Оборванный на полуслове Гурко ощутил, как ярость поднимается из глубин живота к горлу. О каких тринадцати тысячах смеет говорить этот щенок? Гурко уже забыл, когда последний раз волновался о карточном долге. Марк Данилов любой долг покрывал тотчас же, как его шелудивый пес приползал к нему на коленях. Не стыдно! Не стыдно, нет, он был хорошим слугой, всегда преданным и безропотным. Гефестионом для Македонского, Патроклом для Ахилла!
С перекошенным ненавистью лицом Гурко выпростал руку со «смит-вессоном» и щелкнул курком. Арсений зажмурился и задышал быстрее, по его лицу пробежала судорога, ноздри вздулись, губы сжались – Арсений приготовился умереть. И это выражение лица понравилось Гурко, он замер, внимательно следя за агонией пристава.
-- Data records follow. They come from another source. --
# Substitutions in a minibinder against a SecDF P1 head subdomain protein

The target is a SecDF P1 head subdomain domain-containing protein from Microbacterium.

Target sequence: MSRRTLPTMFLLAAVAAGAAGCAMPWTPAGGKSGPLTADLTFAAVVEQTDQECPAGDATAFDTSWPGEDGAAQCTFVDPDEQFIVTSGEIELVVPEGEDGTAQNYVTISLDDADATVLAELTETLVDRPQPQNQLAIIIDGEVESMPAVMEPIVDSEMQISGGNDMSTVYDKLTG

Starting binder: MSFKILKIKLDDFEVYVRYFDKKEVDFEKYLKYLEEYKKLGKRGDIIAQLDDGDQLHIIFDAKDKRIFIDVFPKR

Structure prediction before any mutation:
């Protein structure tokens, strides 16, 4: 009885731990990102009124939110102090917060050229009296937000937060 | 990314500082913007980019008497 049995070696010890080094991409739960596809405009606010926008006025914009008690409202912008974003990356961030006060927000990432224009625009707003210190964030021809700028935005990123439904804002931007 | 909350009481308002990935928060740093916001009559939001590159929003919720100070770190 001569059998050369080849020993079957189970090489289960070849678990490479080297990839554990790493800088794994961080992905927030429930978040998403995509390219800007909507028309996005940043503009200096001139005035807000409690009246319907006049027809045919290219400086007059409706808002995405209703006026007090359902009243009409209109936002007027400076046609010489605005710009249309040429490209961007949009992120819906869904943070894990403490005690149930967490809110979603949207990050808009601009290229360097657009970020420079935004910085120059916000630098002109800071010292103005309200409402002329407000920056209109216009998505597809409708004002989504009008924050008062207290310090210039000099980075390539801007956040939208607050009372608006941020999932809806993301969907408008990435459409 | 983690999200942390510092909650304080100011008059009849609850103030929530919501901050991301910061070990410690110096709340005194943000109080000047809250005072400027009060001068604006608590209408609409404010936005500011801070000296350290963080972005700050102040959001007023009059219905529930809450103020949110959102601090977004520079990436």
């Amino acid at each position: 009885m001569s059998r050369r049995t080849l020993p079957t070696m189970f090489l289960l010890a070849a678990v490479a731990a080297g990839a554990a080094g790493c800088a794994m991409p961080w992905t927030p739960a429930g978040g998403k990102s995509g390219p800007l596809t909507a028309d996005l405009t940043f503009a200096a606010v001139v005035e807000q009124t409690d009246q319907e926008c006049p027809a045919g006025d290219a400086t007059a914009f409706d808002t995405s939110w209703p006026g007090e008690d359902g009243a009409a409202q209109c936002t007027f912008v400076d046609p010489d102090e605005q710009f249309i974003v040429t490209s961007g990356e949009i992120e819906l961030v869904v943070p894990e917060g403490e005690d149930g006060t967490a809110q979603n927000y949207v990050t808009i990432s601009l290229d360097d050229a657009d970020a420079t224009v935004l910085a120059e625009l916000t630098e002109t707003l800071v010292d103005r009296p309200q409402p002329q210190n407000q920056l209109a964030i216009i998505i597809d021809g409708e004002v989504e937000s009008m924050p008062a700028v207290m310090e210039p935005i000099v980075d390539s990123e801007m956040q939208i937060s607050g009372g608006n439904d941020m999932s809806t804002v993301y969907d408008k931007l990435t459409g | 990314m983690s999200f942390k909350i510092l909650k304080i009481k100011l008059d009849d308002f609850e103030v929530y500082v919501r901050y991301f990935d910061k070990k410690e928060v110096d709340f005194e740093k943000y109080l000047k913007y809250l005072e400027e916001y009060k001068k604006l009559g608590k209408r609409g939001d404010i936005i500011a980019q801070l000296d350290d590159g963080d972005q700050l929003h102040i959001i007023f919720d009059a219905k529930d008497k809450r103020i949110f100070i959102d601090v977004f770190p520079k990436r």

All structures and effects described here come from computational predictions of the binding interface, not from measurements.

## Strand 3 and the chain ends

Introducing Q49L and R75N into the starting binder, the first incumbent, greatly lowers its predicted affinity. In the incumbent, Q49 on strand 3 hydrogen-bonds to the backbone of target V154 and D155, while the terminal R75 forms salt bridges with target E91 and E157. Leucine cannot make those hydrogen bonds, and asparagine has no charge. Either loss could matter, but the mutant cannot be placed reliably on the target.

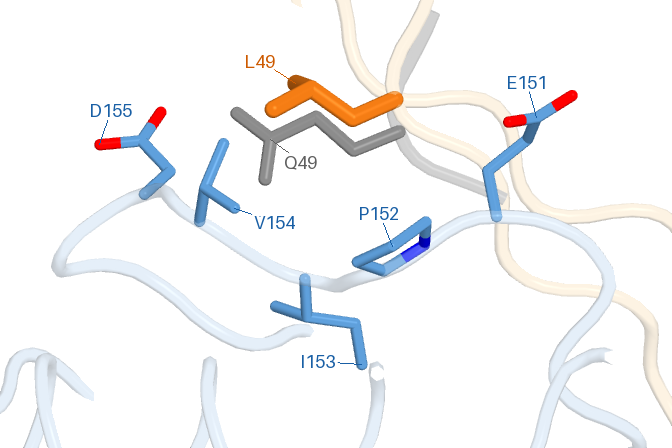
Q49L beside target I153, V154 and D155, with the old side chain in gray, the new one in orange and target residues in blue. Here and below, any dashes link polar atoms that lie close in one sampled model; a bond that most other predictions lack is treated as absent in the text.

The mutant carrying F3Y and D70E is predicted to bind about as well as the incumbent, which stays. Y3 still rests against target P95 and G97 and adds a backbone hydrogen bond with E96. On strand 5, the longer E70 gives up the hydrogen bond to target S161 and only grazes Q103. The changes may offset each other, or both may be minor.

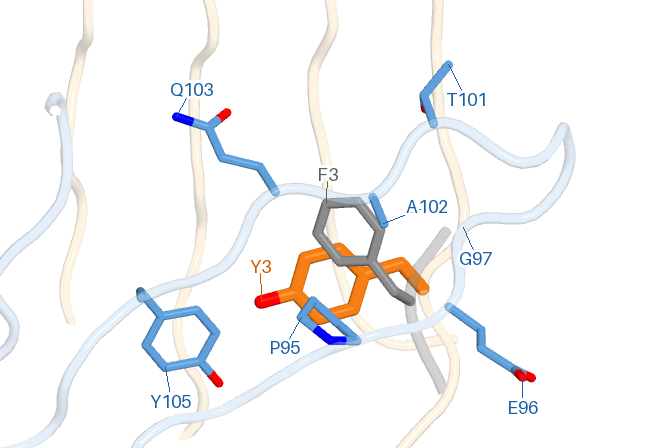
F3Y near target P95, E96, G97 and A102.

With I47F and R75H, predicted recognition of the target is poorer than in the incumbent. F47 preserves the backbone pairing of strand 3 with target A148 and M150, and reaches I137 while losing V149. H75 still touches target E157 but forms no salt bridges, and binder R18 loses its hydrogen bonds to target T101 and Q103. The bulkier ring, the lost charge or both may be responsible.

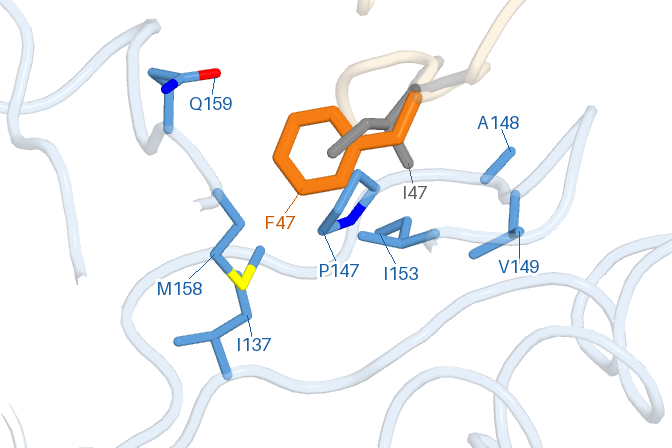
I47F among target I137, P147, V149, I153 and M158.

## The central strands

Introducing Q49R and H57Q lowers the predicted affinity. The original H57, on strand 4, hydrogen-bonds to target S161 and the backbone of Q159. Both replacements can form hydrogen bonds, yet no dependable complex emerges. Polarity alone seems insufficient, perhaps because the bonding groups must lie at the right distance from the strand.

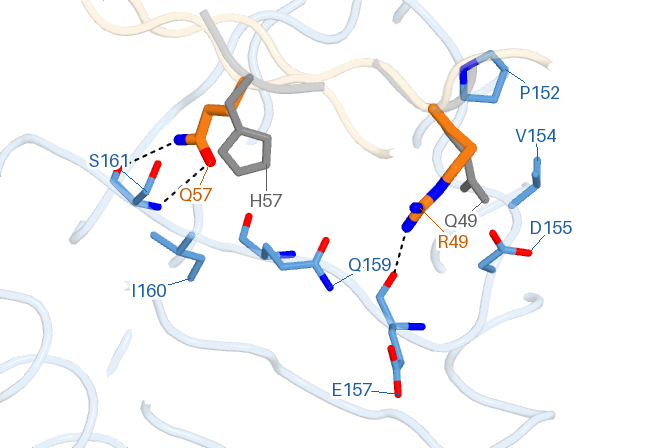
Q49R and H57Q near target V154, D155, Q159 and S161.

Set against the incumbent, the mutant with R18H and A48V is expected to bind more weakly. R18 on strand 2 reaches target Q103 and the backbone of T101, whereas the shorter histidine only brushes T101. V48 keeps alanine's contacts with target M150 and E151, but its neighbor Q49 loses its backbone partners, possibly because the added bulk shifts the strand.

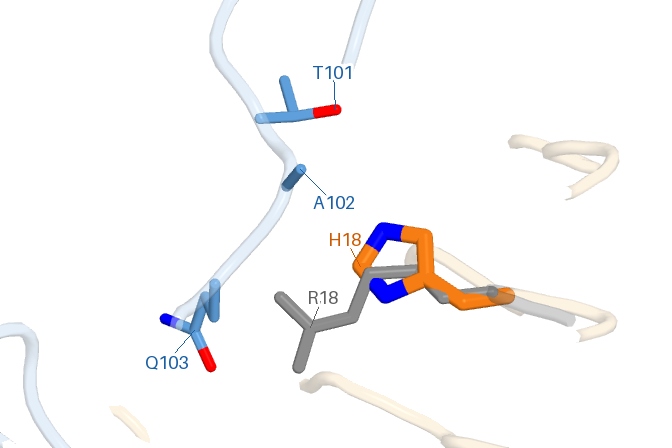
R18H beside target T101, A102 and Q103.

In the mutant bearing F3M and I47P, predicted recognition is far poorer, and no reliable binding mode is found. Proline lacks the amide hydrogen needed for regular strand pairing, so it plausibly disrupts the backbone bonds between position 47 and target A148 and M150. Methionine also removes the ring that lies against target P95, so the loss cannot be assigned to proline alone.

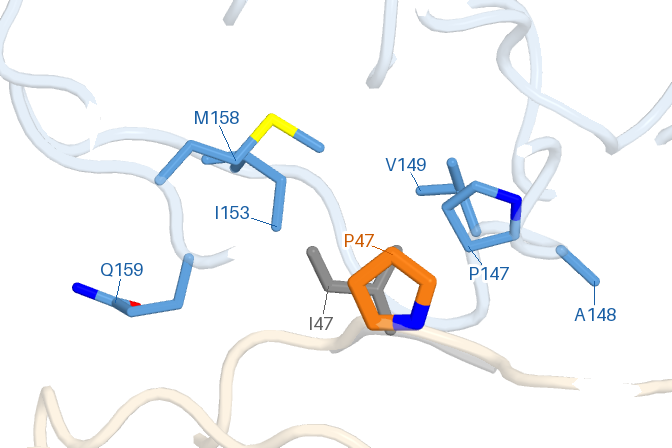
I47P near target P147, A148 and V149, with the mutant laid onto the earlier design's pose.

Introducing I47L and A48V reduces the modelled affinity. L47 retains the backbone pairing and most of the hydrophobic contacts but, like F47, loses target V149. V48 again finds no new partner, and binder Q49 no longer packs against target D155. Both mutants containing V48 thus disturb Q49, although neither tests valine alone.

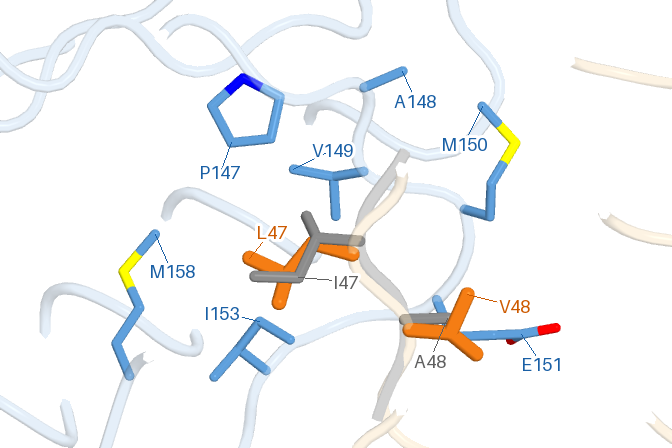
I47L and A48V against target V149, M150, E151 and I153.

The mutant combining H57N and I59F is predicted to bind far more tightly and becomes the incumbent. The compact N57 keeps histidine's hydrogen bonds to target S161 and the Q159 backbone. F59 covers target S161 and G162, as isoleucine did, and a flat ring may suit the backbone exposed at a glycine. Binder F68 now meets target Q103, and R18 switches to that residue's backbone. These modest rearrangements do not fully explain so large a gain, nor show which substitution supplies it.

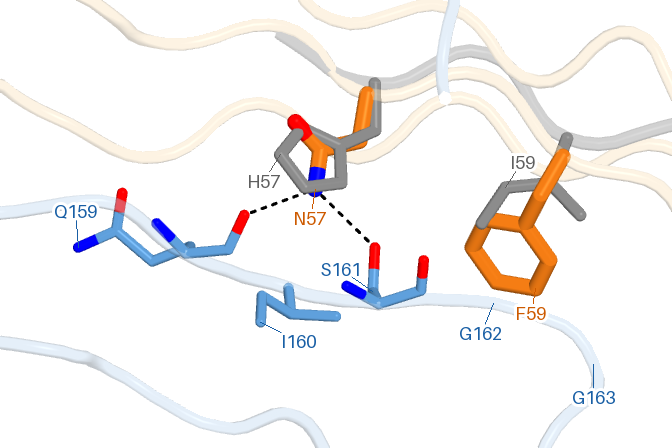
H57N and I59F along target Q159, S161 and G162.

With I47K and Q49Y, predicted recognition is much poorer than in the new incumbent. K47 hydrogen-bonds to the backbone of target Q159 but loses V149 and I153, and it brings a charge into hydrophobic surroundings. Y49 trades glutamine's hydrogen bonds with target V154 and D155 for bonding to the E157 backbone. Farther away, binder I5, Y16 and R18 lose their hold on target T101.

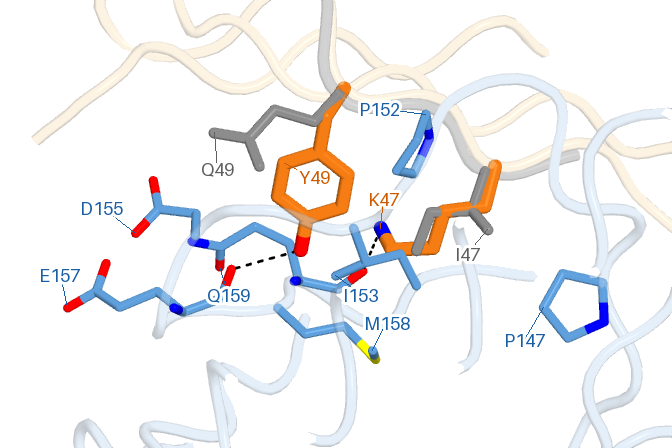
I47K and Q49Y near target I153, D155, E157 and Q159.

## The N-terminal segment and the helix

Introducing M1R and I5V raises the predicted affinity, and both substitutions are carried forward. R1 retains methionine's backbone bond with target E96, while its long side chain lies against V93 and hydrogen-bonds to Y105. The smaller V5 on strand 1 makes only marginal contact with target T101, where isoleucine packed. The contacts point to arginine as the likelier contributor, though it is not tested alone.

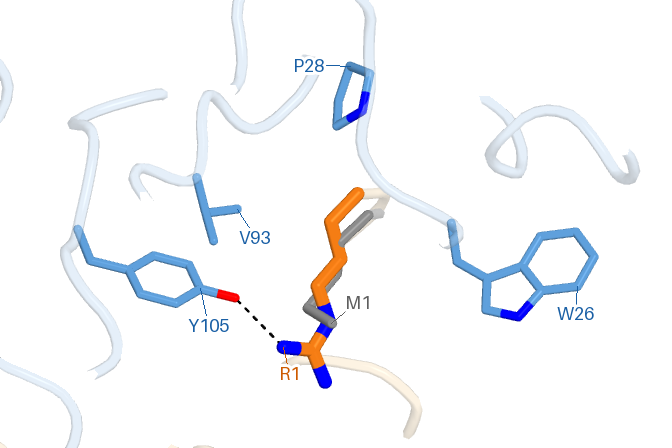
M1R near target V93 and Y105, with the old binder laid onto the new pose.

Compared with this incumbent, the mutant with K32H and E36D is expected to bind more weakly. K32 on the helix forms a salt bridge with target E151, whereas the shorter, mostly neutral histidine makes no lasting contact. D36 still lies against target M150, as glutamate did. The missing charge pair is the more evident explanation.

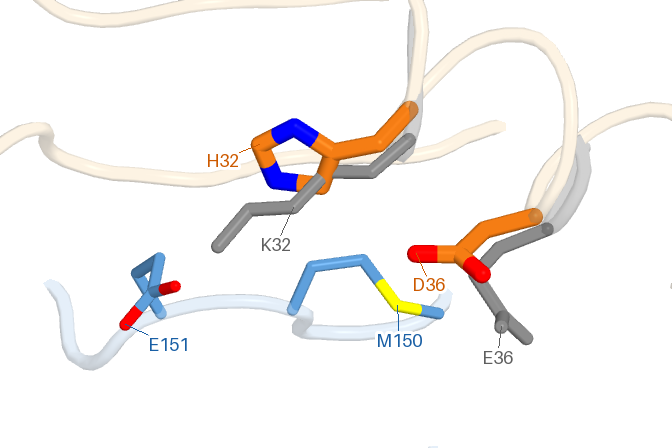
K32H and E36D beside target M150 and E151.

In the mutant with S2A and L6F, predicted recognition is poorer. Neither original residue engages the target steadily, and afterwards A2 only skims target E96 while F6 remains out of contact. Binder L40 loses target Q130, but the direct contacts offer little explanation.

Так продолжалось минуту. Долгую минуту наслаждения, пока Арсений не попытался приподняться на локте и не плюхнулся обратно носом в лужу, сотворив небольшой фонтанчик собственной крови, перепачкавшей край халата и тапку штабс-ротмистра.
Гурко перенес брезгливый взгляд с тапки обратно к лицу Бриедиса и уже готов был выстрелить.
– Вы еще не так больны, – заговорил тот, торопясь, – я узнавал про лепру у нашего врача, эти язвы кровью не излечить… Причины их в бактериях, против них готовят эффективные сыворотки, вы еще можете полностью излечиться.
Гурко опустил револьвер и с надрывом расхохотался.
– Не-ет, – протянул он, – это невозможно. Думаешь, я не ходил к врачам? Я не знаю про сыворотки? Лицезрел я морды врачей, которые, увидав лепру, бежали со всех ног. Все, что спасало меня, – это кровь Камиллы, той, у которой был против лепры иммунитет. Данилов вышел на нее первым и спал с нею год, скрывая свою болезнь, чтобы выяснить, заразится ли она. Когда она даже через год не захворала, он принялся вытягивать кровь из ее жил. И я видел, как менялся его голос, как он расцветал…
– Он не снимал при вас маску?
– Какую маску?
– Маску птицы.
– Откуда тебе о ней знать?
– Он всюду в этой маске, он хочет, чтобы его запомнили как Ворона. Но при вас он не снял маски. Он не доверяет вам.
Гурко поднял руку с револьвером, со злостью осознавая, что Арсений прав.